As I sit in Mara’s gentle presence during the Advent season, facing my own yearning for friends to be healed or love to be restored or even just for a little more ease to life, my soul is widened by quiet, stilled by honesty, made spacious with recognition of my need. I become a great dwelling space waiting to be lit by Love. Only in that waiting, that ready hunger, that yearning, can I then receive the gift of Christmas to the full. Christmas, when it does come is then both my joy in the present, my wonder at the Holy Spirit presence of Christ in me, glory glimpsed in the keeping of this feast where all good things begin again. But it is also a foretaste of the triumph, the innocent splendour, the crashing joy of Christ’s final coming when all is renewed. Advent so shapes my heart that at Christmas, I am living eternity in time, glimpsing the new heavens and earth in its beauty.
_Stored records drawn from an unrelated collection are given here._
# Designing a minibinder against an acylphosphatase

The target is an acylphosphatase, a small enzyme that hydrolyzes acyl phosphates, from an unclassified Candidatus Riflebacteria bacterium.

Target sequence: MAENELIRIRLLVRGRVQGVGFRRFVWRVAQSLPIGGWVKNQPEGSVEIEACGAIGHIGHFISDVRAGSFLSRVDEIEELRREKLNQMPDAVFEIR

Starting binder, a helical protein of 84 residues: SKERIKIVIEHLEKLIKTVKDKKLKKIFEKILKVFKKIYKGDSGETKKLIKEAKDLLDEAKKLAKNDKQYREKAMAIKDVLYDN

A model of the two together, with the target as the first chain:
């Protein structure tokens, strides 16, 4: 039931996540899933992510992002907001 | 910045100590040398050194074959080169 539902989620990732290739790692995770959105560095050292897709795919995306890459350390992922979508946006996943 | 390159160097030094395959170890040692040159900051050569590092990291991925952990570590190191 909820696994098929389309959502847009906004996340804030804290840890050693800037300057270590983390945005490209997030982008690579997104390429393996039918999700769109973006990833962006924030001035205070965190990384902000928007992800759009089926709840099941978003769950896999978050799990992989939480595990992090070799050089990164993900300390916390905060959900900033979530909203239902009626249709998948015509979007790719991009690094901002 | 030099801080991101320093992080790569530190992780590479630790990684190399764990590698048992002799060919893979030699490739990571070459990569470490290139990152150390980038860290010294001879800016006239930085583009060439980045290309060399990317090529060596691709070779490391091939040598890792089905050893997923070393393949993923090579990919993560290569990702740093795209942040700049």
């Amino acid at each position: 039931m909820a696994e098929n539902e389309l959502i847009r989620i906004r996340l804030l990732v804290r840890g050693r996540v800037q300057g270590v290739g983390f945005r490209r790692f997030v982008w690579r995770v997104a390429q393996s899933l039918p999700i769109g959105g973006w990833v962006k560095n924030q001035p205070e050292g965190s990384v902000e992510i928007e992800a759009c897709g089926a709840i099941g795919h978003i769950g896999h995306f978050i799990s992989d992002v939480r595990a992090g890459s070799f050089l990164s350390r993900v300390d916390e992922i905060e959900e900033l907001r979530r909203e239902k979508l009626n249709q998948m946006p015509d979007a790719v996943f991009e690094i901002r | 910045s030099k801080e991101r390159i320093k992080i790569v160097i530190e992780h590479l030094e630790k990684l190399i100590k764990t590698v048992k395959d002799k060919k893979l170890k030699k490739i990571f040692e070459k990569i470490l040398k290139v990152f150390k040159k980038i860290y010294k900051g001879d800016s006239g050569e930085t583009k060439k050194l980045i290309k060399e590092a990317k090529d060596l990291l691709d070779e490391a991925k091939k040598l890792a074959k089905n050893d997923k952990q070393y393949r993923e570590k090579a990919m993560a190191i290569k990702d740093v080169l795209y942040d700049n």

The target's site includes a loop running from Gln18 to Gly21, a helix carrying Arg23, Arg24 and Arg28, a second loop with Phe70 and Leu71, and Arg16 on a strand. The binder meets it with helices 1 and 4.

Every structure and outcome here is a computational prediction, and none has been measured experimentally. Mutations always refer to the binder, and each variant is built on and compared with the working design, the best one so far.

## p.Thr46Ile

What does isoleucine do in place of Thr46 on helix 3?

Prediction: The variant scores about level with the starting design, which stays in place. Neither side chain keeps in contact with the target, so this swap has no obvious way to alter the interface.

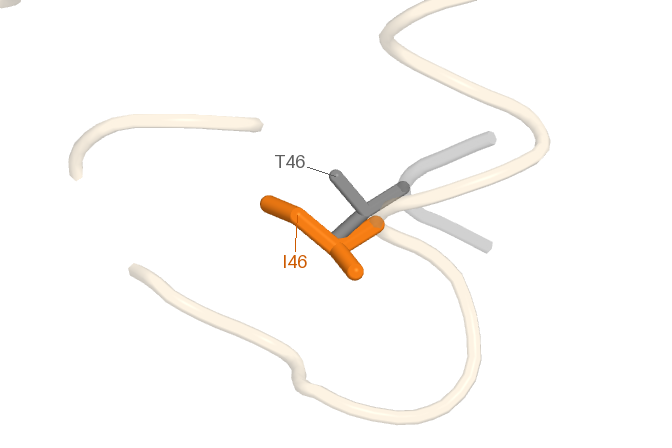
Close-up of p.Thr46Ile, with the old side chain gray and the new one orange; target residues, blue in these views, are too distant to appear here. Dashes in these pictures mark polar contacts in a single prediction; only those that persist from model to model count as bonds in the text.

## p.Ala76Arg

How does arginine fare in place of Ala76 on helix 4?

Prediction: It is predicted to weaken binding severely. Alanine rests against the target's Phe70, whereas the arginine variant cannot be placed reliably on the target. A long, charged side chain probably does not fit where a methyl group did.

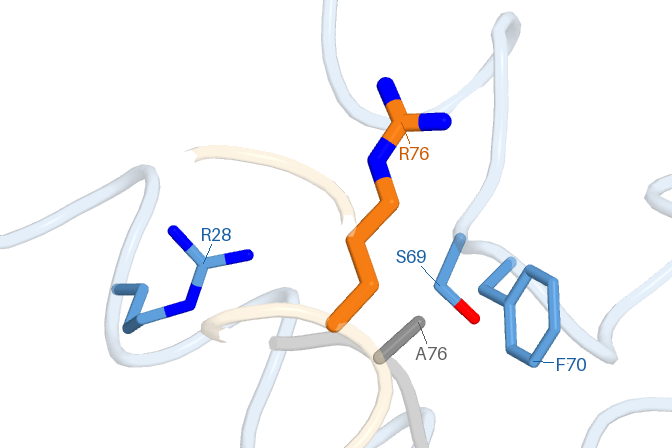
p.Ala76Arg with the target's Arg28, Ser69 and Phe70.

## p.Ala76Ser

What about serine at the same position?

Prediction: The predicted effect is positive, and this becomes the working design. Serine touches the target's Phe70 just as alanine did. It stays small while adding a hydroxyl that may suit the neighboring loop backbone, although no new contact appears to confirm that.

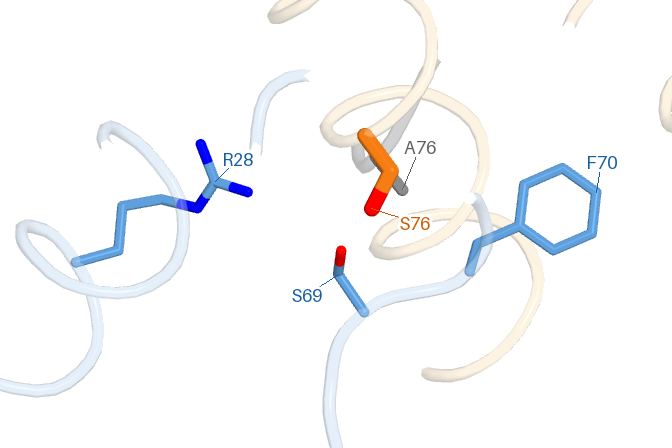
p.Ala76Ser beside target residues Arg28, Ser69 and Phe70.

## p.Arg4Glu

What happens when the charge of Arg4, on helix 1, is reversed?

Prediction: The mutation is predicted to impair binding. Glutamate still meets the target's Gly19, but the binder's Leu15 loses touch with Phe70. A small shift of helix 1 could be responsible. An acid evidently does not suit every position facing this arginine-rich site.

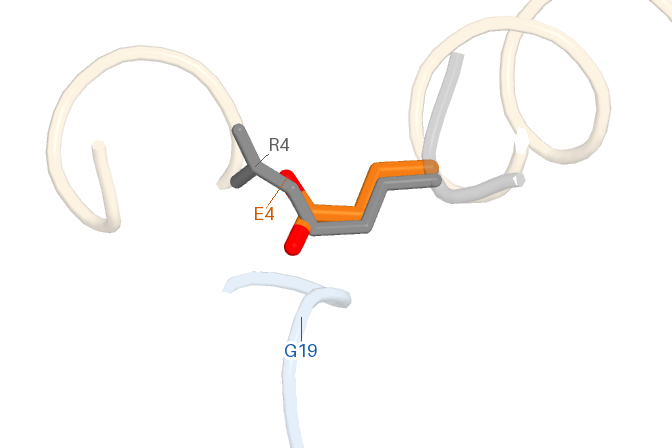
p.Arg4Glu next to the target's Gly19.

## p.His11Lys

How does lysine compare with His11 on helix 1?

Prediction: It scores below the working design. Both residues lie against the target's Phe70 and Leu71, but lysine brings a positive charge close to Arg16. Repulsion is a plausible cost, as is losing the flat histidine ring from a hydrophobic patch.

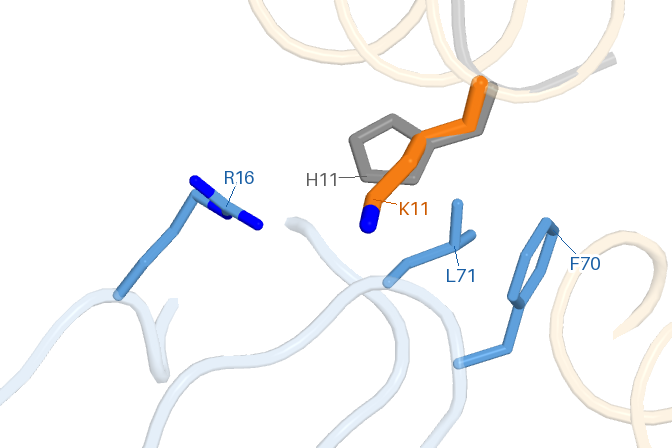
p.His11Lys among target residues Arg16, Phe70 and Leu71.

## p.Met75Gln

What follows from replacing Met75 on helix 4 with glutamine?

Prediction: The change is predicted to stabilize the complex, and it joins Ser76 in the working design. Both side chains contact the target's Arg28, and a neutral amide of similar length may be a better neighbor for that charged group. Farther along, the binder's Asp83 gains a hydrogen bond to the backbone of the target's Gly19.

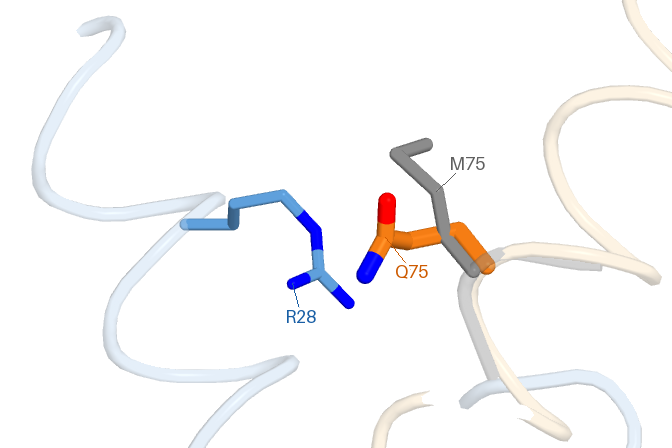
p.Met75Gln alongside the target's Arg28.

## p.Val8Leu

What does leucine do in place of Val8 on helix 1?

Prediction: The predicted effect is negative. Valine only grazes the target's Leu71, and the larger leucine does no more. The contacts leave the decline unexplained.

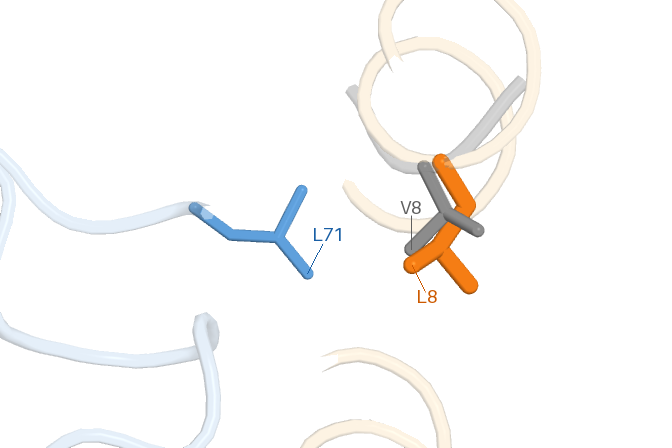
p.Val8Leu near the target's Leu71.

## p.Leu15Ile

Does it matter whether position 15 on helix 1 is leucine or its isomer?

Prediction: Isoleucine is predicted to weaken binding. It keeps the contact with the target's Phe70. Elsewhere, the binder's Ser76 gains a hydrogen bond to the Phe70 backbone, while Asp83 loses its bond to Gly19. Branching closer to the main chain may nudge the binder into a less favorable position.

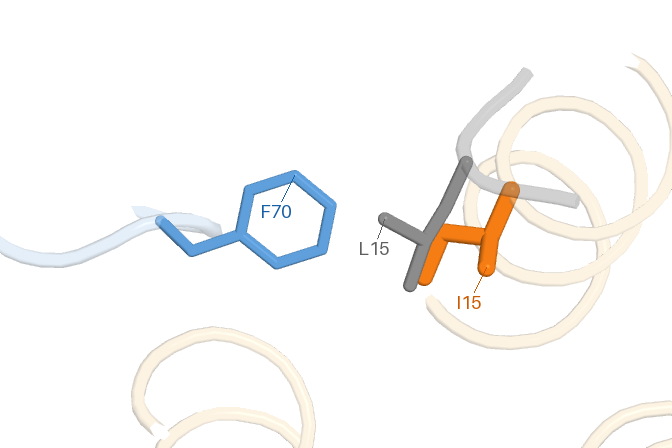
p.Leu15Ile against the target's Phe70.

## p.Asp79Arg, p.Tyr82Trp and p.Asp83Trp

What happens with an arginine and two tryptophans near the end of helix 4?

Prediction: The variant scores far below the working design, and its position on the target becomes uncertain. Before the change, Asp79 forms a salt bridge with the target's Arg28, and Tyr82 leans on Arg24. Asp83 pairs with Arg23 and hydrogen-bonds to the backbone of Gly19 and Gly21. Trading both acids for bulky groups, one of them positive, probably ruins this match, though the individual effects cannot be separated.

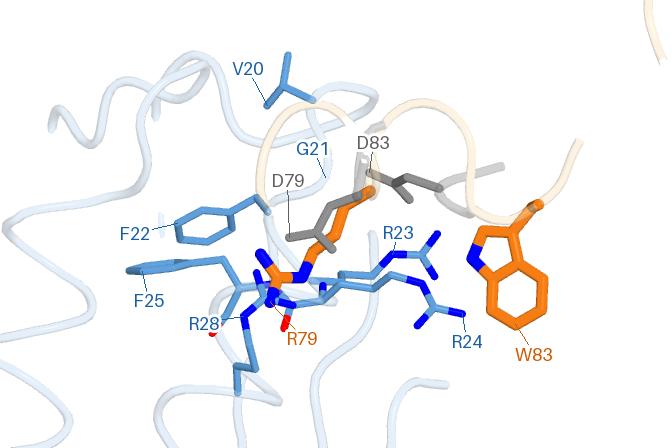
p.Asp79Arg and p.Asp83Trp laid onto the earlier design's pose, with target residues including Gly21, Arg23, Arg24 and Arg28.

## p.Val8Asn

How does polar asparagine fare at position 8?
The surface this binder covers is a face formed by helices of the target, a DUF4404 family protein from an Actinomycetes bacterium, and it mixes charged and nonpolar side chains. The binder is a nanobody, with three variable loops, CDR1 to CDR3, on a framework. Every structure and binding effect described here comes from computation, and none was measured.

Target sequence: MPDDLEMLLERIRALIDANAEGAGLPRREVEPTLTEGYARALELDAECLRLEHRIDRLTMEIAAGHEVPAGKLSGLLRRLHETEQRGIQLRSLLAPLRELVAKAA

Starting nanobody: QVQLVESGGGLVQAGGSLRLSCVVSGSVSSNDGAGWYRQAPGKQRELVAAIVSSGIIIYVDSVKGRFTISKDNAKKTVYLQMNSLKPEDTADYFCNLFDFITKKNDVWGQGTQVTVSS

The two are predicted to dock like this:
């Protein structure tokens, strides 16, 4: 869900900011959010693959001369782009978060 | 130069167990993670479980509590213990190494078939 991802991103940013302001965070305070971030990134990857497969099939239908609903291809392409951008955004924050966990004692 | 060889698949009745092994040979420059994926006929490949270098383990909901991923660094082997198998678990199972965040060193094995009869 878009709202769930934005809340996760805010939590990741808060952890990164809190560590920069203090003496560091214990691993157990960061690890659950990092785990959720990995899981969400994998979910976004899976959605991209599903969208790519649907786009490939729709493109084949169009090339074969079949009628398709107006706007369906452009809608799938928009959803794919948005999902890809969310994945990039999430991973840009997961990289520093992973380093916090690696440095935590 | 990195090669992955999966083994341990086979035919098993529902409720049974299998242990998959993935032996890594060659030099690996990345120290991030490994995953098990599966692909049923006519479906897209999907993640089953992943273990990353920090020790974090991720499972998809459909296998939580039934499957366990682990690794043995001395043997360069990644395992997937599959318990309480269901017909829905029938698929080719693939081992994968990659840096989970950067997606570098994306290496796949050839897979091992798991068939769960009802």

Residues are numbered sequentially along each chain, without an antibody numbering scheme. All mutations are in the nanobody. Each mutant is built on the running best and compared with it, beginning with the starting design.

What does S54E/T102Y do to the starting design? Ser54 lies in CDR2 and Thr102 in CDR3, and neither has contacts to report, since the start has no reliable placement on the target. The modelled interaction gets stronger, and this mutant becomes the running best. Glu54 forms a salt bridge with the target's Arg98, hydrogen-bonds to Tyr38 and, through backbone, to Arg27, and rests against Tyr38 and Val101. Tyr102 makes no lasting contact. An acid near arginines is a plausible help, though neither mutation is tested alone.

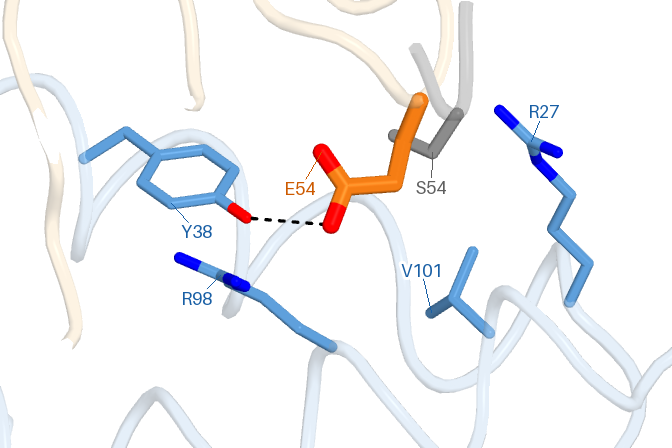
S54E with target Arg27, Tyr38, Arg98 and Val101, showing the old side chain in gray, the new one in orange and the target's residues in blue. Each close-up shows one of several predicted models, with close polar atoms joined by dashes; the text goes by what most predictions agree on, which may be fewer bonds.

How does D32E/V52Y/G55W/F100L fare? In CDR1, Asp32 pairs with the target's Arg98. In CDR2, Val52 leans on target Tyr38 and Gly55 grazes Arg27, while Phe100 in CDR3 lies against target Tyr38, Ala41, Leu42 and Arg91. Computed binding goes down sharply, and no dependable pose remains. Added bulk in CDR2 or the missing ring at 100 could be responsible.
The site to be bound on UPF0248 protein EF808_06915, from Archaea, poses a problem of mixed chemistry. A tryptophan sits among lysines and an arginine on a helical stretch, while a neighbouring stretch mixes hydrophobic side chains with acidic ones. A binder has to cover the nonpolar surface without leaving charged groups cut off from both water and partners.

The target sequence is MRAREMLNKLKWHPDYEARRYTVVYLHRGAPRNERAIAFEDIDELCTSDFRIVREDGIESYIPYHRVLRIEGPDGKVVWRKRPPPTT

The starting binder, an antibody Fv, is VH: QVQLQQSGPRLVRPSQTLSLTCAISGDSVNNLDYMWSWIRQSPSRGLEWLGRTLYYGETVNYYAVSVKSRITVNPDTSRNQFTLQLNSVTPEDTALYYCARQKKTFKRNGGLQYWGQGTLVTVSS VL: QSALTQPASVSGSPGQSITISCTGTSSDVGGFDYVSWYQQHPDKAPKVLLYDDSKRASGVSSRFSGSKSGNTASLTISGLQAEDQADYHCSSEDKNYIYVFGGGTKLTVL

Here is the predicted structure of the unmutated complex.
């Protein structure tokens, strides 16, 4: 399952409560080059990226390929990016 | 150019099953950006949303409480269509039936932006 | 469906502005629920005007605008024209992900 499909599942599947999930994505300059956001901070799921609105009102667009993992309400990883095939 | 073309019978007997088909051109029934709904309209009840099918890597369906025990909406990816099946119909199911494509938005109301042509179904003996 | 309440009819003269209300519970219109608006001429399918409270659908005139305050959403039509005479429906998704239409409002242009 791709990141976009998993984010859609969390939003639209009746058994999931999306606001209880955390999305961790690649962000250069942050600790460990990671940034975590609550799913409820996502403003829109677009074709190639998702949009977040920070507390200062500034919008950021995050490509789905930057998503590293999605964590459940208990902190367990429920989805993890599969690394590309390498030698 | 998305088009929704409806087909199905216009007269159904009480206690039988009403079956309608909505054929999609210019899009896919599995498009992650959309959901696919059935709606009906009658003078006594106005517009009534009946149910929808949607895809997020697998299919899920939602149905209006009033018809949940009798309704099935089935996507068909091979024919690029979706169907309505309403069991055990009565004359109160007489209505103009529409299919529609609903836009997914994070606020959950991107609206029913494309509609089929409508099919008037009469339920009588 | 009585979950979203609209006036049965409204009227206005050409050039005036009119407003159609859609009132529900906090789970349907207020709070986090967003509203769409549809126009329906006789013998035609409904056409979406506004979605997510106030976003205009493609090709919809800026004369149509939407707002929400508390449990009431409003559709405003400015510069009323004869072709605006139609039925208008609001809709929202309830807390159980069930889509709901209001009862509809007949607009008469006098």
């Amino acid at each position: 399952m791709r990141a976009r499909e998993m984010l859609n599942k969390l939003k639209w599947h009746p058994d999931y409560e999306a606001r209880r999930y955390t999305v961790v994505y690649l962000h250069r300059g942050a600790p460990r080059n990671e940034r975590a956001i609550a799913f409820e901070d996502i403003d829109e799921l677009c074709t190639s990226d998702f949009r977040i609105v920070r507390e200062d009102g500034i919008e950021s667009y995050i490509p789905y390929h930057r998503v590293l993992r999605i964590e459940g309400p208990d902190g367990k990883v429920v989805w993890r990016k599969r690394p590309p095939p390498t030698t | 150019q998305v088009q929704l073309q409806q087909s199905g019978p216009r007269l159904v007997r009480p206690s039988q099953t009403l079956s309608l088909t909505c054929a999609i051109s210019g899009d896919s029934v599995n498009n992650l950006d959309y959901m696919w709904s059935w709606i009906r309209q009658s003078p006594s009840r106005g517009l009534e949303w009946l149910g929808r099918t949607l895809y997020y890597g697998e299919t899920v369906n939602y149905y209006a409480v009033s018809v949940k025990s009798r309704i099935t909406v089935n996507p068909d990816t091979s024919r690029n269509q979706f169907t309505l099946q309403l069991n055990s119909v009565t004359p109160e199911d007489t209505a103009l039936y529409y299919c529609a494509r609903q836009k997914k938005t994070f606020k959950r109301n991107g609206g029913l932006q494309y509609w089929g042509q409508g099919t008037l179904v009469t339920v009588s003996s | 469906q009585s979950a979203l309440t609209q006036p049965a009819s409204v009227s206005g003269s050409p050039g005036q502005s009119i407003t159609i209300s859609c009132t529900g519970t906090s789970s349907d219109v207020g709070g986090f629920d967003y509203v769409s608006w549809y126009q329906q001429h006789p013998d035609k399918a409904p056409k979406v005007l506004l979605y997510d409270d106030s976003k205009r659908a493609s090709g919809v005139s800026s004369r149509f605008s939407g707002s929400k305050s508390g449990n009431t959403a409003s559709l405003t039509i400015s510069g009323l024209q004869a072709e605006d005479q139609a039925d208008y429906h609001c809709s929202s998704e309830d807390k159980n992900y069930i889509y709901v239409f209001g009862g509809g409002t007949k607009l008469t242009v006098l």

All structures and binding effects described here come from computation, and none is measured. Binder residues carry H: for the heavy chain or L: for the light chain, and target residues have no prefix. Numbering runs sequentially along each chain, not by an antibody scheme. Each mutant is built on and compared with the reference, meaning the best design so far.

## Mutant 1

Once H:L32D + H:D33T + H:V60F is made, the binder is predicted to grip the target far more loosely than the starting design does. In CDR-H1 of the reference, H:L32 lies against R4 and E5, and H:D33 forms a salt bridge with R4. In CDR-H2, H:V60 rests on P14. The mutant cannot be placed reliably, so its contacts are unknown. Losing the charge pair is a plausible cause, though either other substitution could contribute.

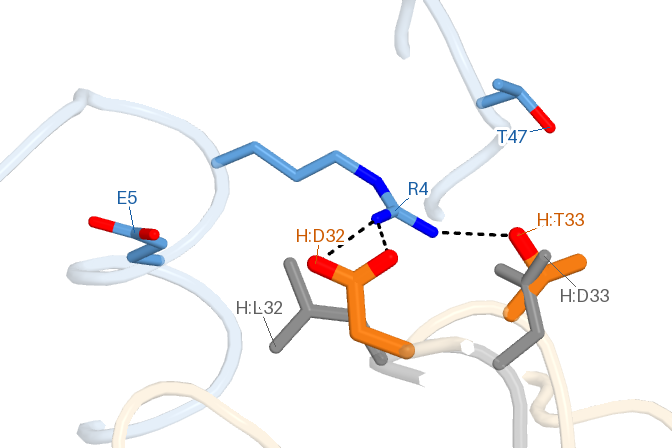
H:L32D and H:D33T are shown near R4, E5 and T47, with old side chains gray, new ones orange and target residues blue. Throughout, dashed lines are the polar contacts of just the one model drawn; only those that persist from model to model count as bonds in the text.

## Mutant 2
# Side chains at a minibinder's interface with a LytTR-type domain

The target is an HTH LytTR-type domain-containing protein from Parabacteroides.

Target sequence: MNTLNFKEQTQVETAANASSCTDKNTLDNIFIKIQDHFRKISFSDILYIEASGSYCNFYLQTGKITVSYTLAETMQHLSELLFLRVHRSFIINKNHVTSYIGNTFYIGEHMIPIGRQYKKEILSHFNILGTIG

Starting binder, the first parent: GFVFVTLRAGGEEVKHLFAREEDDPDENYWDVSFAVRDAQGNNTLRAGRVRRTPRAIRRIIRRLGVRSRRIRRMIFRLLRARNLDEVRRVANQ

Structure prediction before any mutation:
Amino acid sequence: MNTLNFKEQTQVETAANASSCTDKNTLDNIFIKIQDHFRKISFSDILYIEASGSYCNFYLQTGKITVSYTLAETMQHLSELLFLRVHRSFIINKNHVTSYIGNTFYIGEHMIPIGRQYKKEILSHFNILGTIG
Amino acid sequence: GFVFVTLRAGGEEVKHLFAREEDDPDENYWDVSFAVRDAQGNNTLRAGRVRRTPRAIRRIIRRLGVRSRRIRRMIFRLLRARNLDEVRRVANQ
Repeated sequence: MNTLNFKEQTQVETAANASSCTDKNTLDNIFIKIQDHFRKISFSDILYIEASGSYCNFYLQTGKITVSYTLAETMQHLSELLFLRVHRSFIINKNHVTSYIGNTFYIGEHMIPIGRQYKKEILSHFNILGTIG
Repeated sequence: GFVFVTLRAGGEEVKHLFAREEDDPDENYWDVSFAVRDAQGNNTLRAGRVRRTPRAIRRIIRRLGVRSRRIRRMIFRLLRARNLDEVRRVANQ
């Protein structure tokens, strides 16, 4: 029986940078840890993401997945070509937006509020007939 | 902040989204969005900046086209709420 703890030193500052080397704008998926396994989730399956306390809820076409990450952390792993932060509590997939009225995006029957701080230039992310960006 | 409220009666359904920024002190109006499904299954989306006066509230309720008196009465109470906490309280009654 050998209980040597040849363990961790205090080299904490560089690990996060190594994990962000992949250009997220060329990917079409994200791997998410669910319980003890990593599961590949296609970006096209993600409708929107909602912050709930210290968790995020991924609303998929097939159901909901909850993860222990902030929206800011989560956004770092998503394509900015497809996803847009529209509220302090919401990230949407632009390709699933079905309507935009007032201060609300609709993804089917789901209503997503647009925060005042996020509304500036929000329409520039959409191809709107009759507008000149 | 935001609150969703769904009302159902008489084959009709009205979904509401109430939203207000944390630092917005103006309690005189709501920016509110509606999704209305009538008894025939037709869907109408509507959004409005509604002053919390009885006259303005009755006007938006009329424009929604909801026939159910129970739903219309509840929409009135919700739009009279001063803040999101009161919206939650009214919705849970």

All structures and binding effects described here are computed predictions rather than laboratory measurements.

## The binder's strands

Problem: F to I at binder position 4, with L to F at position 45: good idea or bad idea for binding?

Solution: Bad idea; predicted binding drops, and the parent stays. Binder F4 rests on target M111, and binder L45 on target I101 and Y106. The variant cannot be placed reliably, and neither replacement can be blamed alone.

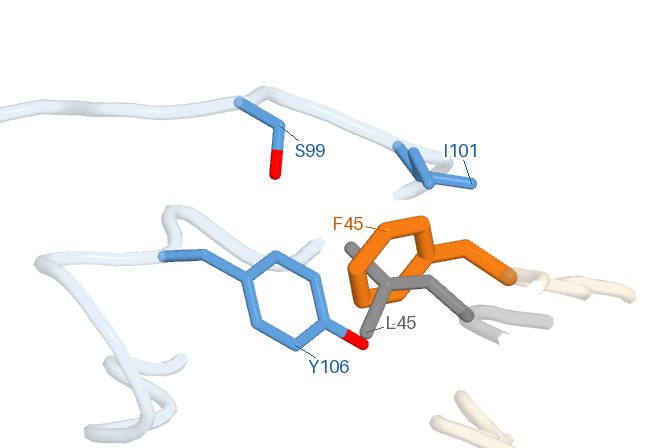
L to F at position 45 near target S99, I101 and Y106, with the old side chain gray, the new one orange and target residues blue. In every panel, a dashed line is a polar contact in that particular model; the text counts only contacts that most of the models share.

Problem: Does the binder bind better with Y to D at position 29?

But the way to that glory is through Mara’s house. I keep it in a quiet way. I still have my candles and some greenery and sweet music for company, and of course, we’ll keep some Christmas festivity amidst the quiet, too. But I use this season to reflect. To read the searching of other writer’s hearts. To list my need, and articulate my hope. I let Mara sit with me and I find that her touch is kind. However you keep this Advent season, may Mara’s company, in whatever form, be not bitter, but sweet. Her touch the one that teaches you afresh to hope and readies your heart for the radiant joy of Christmas.